Her fingers curled tighter around her pen until the metal bit into her palm. She refused to let the sting of their doubt show.
When she rose from her chair, Matt was already standing, smoothing his suit jacket with the unhurried elegance of a man who believed time itself bent to him. His father lingered at the head of the table, watching with that hawk-like gaze, as if daring them both to disappoint him.
Matt’s eyes flicked to her. “Try to keep up, Moore. The real work starts now.”
Her spine stiffened. “If you think I came this far just to follow you around like a secretary, you’re in for a surprise.”
“Secretary?” He smirked, lowering his voice just enough so only she could hear. “That might actually be less exhausting than whatever this arrangement is.”
She bit back the first reply that rose to her lips, because Antonio Salvatore’s presence still loomed. The man hadn’t spoken since his announcement, but his silence was a weight. He was studying them, measuring them.
And she knew exactly what he saw: his son, confident, magnetic, polished; and the ambitious outsider who’d clawed her way into his empire.
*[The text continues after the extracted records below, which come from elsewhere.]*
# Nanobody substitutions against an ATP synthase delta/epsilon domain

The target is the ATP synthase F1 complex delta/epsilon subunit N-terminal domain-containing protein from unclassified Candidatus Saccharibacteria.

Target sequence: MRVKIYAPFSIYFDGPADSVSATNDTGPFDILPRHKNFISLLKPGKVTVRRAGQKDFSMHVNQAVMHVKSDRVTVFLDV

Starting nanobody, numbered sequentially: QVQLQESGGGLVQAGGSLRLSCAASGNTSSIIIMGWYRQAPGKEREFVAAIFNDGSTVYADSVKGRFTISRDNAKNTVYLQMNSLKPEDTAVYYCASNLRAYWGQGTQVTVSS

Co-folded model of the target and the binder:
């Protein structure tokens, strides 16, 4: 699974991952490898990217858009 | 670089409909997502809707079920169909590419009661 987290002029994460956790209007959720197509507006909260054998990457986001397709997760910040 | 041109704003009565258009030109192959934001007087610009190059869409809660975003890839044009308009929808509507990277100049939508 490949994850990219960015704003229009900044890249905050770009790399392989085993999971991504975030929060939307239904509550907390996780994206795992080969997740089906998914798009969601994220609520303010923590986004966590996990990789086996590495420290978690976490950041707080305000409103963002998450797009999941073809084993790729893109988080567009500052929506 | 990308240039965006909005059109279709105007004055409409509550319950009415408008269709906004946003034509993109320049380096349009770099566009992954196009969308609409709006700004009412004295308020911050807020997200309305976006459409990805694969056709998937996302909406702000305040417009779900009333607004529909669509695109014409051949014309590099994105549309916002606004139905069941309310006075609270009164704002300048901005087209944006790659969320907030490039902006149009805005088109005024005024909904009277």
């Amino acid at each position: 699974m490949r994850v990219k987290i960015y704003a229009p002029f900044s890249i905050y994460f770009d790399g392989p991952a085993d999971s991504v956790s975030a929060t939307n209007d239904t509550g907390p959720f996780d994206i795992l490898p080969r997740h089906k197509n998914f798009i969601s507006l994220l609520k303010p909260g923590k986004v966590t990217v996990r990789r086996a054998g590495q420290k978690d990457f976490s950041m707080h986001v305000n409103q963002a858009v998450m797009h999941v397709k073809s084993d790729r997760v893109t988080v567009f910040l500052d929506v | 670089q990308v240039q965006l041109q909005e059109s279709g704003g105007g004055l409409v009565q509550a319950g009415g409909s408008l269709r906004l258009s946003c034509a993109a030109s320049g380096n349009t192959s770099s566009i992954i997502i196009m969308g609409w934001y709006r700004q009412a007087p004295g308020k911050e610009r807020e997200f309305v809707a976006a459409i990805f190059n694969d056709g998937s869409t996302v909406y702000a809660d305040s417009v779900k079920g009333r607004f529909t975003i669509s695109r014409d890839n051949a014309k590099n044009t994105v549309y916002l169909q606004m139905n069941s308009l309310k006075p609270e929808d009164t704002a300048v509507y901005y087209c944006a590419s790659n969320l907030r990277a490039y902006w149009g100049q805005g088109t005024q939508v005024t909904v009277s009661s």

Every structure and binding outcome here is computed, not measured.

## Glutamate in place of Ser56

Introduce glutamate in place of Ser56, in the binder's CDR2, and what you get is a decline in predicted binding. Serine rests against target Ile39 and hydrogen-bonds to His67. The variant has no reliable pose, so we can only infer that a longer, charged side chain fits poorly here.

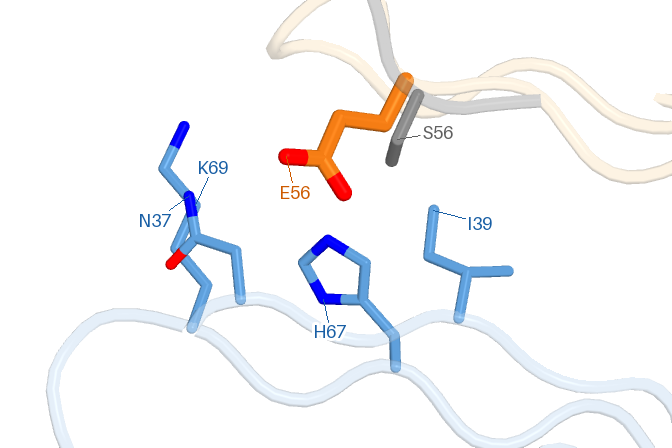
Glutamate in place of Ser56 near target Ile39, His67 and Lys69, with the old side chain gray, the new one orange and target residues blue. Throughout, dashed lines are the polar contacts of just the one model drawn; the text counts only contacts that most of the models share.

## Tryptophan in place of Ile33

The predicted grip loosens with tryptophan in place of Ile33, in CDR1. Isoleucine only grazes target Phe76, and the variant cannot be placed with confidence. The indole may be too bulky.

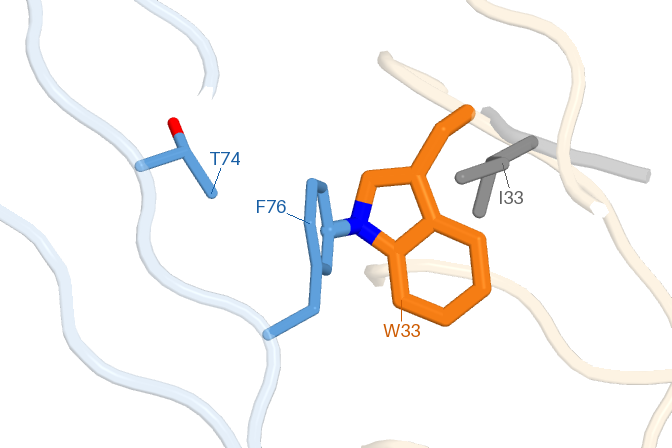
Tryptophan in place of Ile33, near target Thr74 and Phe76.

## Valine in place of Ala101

Lillian gathered her things and left the boardroom without another glance at Matt. She wasn’t going to give either Salvatore the satisfaction of seeing her rattled.
---
The project was too important.
Her office was only a few doors down from Matt’s on the executive floor, an arrangement she’d once cursed. Now it felt like a cruel joke. No sooner had she dropped her bag on the leather chair than a knock rapped against her glass door.
She didn’t need to look up to know who it was.
“Come in, Salvatore,” she said, her tone cool.
He strolled inside, closing the door behind him as if he owned not just her office, but her air supply too. “Moore,” he said smoothly. “Since we’re partners now, thought I’d do the polite thing and extend an olive branch.”
She arched an eyebrow. “Your version of polite usually feels like an insult wrapped in a bow.”
His lips curved. “You wound me.” He dropped a slim folder onto her desk. “Preliminary ideas for the campaign. Consider it a head start.”
She opened it, skimming the neatly typed bullet points. Strong, yes, but also… predictable. Safe. Exactly what she’d expect from someone who’d never known what it was like to fight for approval.
“Interesting,” she said finally, keeping her voice deliberately neutral.
“You mean brilliant.”
“I mean safe,” she corrected. “You want to recycle what’s already worked. That’s not vision. That’s cowardice.”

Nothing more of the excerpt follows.